Het ‘naturalisme’ van deze combinatie van ballet en pantomime gaat zoover, dat bepaalde handelingen (drinken, groeten etc.) worden ‘uitgevoerd’, zij het dan in gestyleerden vorm. Ditmaal riskeert Trudi Schoop zelfs de macht van het gesproken, gezongen of geschreeuwde woord; een noviteit, bij mijn weten, die hier zeer smaakvol in de danscompositie is verwerkt. Dat daardoor het element pantomime nog wordt versterkt, spreekt haast vanzelf; het woord ‘Liebe’ wordt een soort ‘Leitmotiv’ beurtelings pathetisch en humoristisch verwerkt, en men voelt een bedoeling: welke? Dat blijkt gelukkig niet al te duidelijk; in laatste instantie blijft het dansen ook hier toch..... dansen, en daarvoor moet men Trudi Schoop zeer dankbaar zijn.
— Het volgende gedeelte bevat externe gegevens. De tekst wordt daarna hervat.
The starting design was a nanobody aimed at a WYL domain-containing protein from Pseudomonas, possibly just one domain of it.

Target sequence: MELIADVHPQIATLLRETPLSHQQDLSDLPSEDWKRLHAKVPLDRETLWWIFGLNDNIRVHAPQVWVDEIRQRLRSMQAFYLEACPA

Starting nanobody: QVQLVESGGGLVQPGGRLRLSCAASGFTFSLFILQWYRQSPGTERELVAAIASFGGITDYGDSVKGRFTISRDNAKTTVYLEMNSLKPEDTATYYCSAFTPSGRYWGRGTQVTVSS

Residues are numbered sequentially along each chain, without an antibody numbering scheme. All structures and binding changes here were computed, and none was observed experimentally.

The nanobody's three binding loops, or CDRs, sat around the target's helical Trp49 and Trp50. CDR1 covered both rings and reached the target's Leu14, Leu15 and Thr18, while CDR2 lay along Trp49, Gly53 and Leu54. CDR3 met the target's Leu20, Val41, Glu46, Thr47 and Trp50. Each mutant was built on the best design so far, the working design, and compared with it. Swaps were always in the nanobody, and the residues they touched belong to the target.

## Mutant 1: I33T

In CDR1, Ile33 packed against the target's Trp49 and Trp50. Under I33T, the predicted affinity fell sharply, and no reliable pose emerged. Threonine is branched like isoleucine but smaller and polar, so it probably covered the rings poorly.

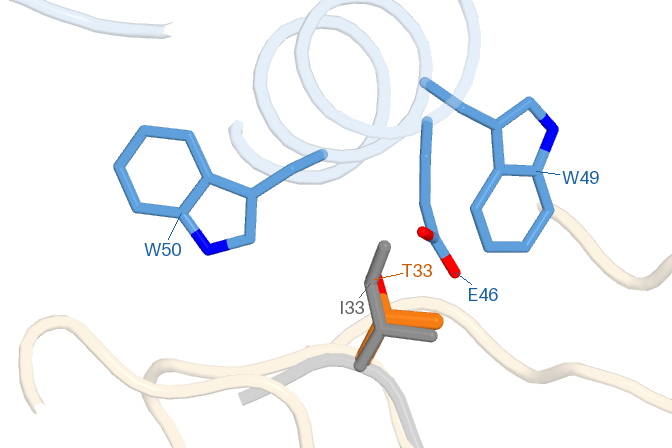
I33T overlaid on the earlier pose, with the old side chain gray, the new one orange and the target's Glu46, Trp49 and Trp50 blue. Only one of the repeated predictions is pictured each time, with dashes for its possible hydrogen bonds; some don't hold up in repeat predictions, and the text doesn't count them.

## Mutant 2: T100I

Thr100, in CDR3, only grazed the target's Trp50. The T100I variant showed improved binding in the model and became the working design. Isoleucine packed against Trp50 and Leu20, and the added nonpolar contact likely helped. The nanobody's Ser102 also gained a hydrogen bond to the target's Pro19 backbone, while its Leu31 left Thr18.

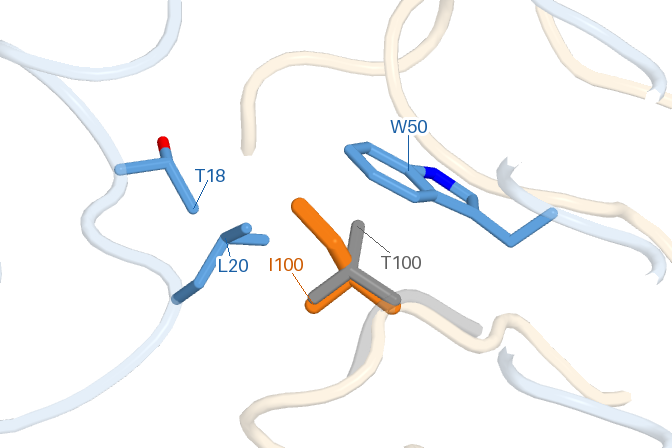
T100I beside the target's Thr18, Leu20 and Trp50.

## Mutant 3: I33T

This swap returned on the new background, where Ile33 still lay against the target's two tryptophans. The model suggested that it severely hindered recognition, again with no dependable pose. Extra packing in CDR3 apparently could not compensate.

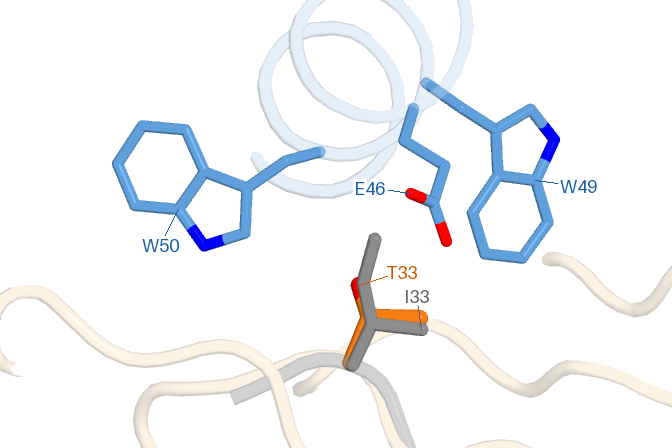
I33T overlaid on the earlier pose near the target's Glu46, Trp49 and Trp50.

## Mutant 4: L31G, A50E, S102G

Is er in de eerste episode (‘Op het Kruispunt’), direct bij den inzet, even een sterke thematische verwantschap met het ballet Jooss te constateeren in het door en langs elkaar schuiven der dansers, deze verwantschap blijkt in wezen toch betrekkelijk zwak. Jooss is zonder twijfel, in zijn zuiverste choreographie, meer uitsluitend een dansvertolker dan Trudi Schoop, wier talent aan dat van Chaplin grenst, aan den anderen (den mimischen) kant. Zij heeft van Chaplin de neiging om van de expressieve imitatie over te gaan op de goochelaarsfantasie, niet alleen in haar eigen dansaandeel, maar ook in haar regie. Een episode als het ‘Gerechtshof’ b.v. toont die overgangen heel duidelijk; het naturalistisch nabootsen met grappige varianten slaat op een gegeven moment om in een soort vleermuizenpaniek van rechters, die bijzonder amusant en toch choreographisch verantwoord is. Ook het ‘Bal Masqué’ kan men tot de beste stukken van dit ballet rekenen; in haar opzweepend rhythme is hier de muziek van Lothar Perl, die zich overigens eerder door groote handigheid dan door sterke originaliteit onderscheidt, ook een element van wezenlijke beteekenis. Waar de pantomime overgaat in de parodie (zoo b.v. het danspaar uit de Astorclub, en de geheele ‘revue’ aan het slot), toont het gezelschap zich de parodie waardig; want wie wil parodieeren, moet in de eerste plaats in staat zijn het geparodieerde zelf even goed of beter te doen. Zoo geeft het ballet van Trudi Schoop de bespotting van de kitsch-revue door een bijna onmerkbare verschuiving van het accent; men krijgt dus en passant ook nog een treffend staaltje van het technisch kunnen der dansers te zien.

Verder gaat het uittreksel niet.